若いときとは違って、相手の体型、体力、考えなどはあまり関係なくなったし、相手に依存する稽古ではなく、自分主体の稽古になってきたようである。つまり、他との戦いではなく、自分との戦いになってくる。

この自分との戦いの稽古をするようになると、これからの稽古の目標が見えてくる。そのうちの一つは、"新しい発見と、それまでできなかったことの達成"である。

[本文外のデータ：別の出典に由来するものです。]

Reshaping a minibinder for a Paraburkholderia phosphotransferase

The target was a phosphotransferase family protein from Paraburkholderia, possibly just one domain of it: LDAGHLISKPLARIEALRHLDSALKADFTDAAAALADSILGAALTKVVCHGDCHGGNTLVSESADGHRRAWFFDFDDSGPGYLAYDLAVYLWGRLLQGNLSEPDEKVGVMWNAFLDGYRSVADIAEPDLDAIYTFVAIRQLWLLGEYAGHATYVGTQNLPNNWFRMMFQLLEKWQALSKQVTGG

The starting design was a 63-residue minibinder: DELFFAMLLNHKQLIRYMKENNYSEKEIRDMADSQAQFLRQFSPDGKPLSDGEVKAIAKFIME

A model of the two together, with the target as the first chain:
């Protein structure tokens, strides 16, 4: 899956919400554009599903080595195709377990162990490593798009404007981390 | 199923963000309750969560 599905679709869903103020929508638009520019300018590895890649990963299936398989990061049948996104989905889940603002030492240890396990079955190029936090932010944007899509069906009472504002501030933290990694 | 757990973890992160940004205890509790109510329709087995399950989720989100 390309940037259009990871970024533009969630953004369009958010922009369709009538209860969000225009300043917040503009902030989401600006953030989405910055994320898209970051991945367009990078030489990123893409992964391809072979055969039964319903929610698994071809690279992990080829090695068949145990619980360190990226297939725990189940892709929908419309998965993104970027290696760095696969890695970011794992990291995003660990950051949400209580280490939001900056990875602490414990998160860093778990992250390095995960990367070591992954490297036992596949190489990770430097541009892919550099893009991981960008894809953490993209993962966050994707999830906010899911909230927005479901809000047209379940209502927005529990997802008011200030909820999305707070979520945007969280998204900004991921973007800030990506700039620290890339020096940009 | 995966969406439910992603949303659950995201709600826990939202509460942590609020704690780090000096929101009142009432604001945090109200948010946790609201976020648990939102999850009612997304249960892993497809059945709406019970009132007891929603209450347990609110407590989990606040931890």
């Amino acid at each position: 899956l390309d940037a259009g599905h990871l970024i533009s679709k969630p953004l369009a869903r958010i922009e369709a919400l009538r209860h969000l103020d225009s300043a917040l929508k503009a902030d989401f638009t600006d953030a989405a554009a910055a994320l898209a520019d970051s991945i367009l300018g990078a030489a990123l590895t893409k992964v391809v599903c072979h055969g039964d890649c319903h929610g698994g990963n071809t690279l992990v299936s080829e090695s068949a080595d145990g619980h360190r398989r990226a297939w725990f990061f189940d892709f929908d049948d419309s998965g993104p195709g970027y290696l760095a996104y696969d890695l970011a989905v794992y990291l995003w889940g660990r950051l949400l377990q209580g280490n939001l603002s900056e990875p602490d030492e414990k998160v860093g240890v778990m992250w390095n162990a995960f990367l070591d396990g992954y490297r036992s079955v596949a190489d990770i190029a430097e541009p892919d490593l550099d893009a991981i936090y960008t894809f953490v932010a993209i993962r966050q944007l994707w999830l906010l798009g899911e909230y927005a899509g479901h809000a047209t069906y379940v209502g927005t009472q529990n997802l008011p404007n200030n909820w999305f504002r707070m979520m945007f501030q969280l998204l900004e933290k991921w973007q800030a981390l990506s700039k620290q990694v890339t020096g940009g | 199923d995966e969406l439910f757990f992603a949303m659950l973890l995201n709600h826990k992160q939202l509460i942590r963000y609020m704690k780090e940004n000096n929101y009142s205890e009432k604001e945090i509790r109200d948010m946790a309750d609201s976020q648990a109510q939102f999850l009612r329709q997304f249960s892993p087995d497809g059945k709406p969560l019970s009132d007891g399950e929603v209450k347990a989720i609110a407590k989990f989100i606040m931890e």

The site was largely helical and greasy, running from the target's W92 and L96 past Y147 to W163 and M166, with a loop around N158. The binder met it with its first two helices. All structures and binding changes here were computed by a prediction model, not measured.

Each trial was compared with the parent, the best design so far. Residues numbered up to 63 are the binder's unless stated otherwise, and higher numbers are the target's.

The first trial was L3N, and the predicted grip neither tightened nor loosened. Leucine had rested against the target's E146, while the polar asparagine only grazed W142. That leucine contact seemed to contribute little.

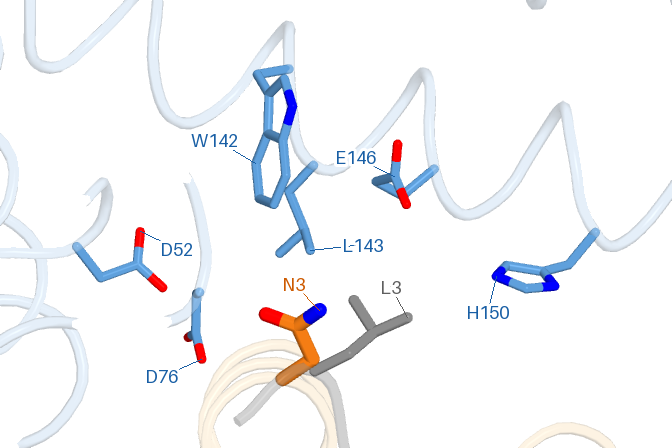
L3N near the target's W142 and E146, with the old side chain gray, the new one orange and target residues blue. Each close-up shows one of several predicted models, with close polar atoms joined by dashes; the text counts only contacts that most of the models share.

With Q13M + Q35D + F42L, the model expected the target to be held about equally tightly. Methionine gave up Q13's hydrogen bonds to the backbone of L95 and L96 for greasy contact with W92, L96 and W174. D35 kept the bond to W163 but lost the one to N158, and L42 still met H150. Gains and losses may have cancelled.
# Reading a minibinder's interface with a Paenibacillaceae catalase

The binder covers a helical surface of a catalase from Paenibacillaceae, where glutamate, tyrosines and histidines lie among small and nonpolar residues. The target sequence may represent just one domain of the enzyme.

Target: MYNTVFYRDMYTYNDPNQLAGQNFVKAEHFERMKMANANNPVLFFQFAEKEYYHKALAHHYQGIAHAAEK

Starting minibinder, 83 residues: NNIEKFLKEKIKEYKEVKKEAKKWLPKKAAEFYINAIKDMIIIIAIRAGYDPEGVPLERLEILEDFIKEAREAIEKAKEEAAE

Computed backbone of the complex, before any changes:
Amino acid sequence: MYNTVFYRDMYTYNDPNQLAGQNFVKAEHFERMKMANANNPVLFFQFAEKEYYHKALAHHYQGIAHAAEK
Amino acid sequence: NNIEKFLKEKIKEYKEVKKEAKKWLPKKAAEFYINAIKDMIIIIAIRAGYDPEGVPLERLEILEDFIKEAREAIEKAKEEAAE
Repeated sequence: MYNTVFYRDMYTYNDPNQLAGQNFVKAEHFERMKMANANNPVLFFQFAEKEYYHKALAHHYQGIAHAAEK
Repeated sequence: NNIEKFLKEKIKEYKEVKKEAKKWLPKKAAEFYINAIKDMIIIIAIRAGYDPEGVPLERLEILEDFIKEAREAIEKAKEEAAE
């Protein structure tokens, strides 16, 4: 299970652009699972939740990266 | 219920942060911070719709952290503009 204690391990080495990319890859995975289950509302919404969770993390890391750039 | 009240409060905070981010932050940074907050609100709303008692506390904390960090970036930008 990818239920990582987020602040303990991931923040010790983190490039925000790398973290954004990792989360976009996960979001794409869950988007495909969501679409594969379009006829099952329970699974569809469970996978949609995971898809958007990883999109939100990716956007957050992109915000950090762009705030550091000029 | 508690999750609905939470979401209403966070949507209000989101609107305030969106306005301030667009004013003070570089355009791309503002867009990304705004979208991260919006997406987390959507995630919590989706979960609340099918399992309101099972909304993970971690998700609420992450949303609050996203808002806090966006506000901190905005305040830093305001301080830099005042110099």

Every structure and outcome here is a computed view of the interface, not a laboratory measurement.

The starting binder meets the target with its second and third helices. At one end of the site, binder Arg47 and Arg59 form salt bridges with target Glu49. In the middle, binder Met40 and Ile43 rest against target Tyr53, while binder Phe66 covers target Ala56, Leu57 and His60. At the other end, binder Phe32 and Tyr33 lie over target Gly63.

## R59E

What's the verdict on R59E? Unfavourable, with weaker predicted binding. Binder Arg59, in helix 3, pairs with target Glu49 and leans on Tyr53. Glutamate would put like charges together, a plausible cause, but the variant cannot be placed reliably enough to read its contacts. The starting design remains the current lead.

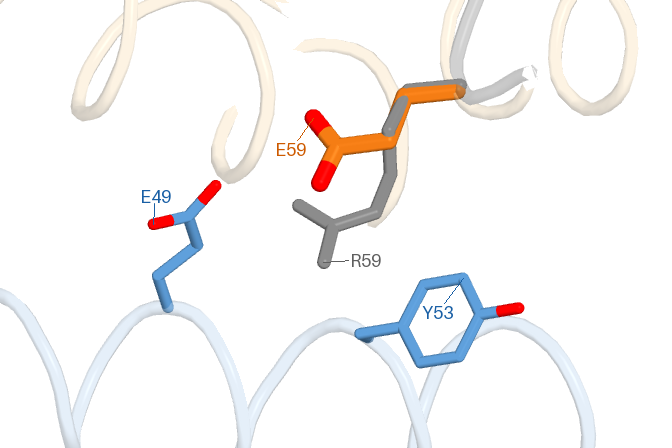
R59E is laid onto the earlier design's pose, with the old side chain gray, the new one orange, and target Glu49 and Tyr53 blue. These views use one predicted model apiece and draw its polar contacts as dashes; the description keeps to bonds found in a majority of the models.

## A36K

原則的には、毎回の稽古で少なくとも一つの新しい発見か達成をすることである。どんなに小さなことでもよい。手足の遣いかた、手の返し、指の使い方、息の遣い方、顔の位置等など、なんでもよい。そして、その小さな発見や達成に感謝し、大事にすることである。なぜならば、この小さなひとつは、無限にあると言われる他の技や体遣いでも活用できるはずなので、無限大の活躍をしてくれるからである。つまり1=∞ということである。
そして、新しい発見と達成を一つ一つ増やしていく。これを通して、次の稽古でどんな発見や達成ができるか、楽しみにするのである。

また、発見や達成は、道場稽古だけではない。日常生活においてもできるはずである。道場稽古でこれができるようになれば、本を読んでも、テレビを見ても、ひとの話を聞いても、新しい発見はあるだろうし、今までばんやりしていた考えがはっきりすることもあるだろう。

今日一日にどんな発見や達成があるか楽しみになれば、明日が楽しみであろうし、来年も楽しみになるだろう。技も自分も変わるのである。自分が変わるほど楽しいことはないはずである。これが稽古をやっていく目標といえるのではないだろうか。また、生きる目標、いわゆる生きる張り合いでもあると思う。

才人は急速に変わっていくが、凡人はそれをこつこつと積み重ねていくしかない。それでも変わっていけるのである。すばらしいことだ。